I am still quite displeased with much of NBC-Universal's coverage of the games. I understand that gymnastics, swimming, and track score high ratings, and that's why they get the main focus of the prime-time coverage. And this year satellite users actually got a button that took them to a menu where they could choose from several channels that had coverage (something only eight years behind, and vastly inferior to, technology that the BBC used in Sydney). And yet, with all those channels, I didn't see a single taekwondo match on the air. And this, after the Today show showed profiles of the Lopez family, who are the first three siblings to all medal at the same Olympic games.
Apparently, NBC has time to show four replays of every dive in preliminary competition, and a dozen replays of Bolt or Phelps, but not even one two-minute round of a TKD medal match? They weren't even pretending this year to show most events live, so they couldn't edit the competition to give us a little more breadth of coverage? On Saturday afternoon, they figured people would rather watch table tennis, rhythmic gymnastics*, and synchronized swimming** for three hours than see a single, 6-minute TKD match. Why? It wasn't because Americans were challenging for medals in those events, because they weren't. What world are the NBC producers living in? Certainly not the one where mixed martial arts shows draw high ratings and pay-per-view audiences, or the one where 1600 competitors of all ages (and both sexes) competed at a national TKD tournament not two months ago. Sure, TKD bouts on an Olympic level can be a bit slow, because the competitors are so good, but it can't be any worse than the Olympic boxing match I saw last week where the competitors grabbed and held and threw each other to the ground instead of actually throwing punches.

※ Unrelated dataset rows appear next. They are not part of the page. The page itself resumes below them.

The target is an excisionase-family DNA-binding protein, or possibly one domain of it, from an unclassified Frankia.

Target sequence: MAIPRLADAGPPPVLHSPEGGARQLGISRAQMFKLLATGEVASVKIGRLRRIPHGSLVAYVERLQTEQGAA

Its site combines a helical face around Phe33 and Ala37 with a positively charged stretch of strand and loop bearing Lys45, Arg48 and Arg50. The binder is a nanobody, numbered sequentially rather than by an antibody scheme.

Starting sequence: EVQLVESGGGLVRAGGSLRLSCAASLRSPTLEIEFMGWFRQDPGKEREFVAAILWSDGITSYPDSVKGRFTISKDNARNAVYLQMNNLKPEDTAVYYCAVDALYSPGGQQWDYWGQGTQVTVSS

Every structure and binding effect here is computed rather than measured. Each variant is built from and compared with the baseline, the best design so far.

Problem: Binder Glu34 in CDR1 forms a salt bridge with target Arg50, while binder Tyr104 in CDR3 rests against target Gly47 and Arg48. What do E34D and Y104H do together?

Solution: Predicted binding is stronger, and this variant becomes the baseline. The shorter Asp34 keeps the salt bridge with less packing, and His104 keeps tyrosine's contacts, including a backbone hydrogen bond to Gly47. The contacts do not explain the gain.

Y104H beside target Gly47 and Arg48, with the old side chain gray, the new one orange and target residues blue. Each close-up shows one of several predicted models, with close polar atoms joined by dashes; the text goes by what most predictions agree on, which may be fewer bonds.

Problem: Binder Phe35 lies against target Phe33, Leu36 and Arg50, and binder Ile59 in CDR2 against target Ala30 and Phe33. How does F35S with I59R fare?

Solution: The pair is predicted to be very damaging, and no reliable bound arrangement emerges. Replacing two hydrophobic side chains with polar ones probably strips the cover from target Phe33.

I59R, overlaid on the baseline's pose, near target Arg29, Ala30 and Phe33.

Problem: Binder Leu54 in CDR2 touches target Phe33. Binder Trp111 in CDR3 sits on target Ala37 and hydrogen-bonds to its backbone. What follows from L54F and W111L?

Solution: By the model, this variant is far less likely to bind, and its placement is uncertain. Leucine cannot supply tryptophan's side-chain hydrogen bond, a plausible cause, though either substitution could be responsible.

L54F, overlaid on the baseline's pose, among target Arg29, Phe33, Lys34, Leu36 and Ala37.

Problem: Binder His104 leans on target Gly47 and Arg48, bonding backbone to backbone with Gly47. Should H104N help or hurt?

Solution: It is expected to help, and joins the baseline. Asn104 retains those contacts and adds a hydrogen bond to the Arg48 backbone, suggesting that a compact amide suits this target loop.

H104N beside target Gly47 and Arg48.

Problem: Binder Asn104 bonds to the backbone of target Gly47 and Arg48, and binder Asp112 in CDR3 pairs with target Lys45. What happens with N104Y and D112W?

NBC seems totally oblivious to this, as shown in their coverage of the athletes during the Closing Ceremonies. They showed the Lopez family again, saying they medalled, but I had no idea what medals they actually earned, since NBC didn't show them. Then they focused on Bryan Clay, the American gold medalist in the decathlon, traditionally called the "the world's greatest athlete." The announcer said he seemed to be overshadowed in these games by athletes like Phelps and Bolt, and I shouted "DUH!" at the televison, for NBC blew off the first day of decathlon competition, moving it from primetime to late night, and then devoted about two minutes to each of Clay's second-day events before showing the entirety of the last event, the 1500 meter run. But that night they showed most of the marathon live, because there's nothing as exciting as watching guys run through streets for two hours. (Hey, it was LIVE!)
So I guess I'm going to have to wait another four years to see world-class TKD on the television***. Maybe by London 2012 I can get digitally broadcast CBC, or BBC America will offer their own coverage. Or maybe NBC will give us real choice through satellite coverage. You never know, it could happen.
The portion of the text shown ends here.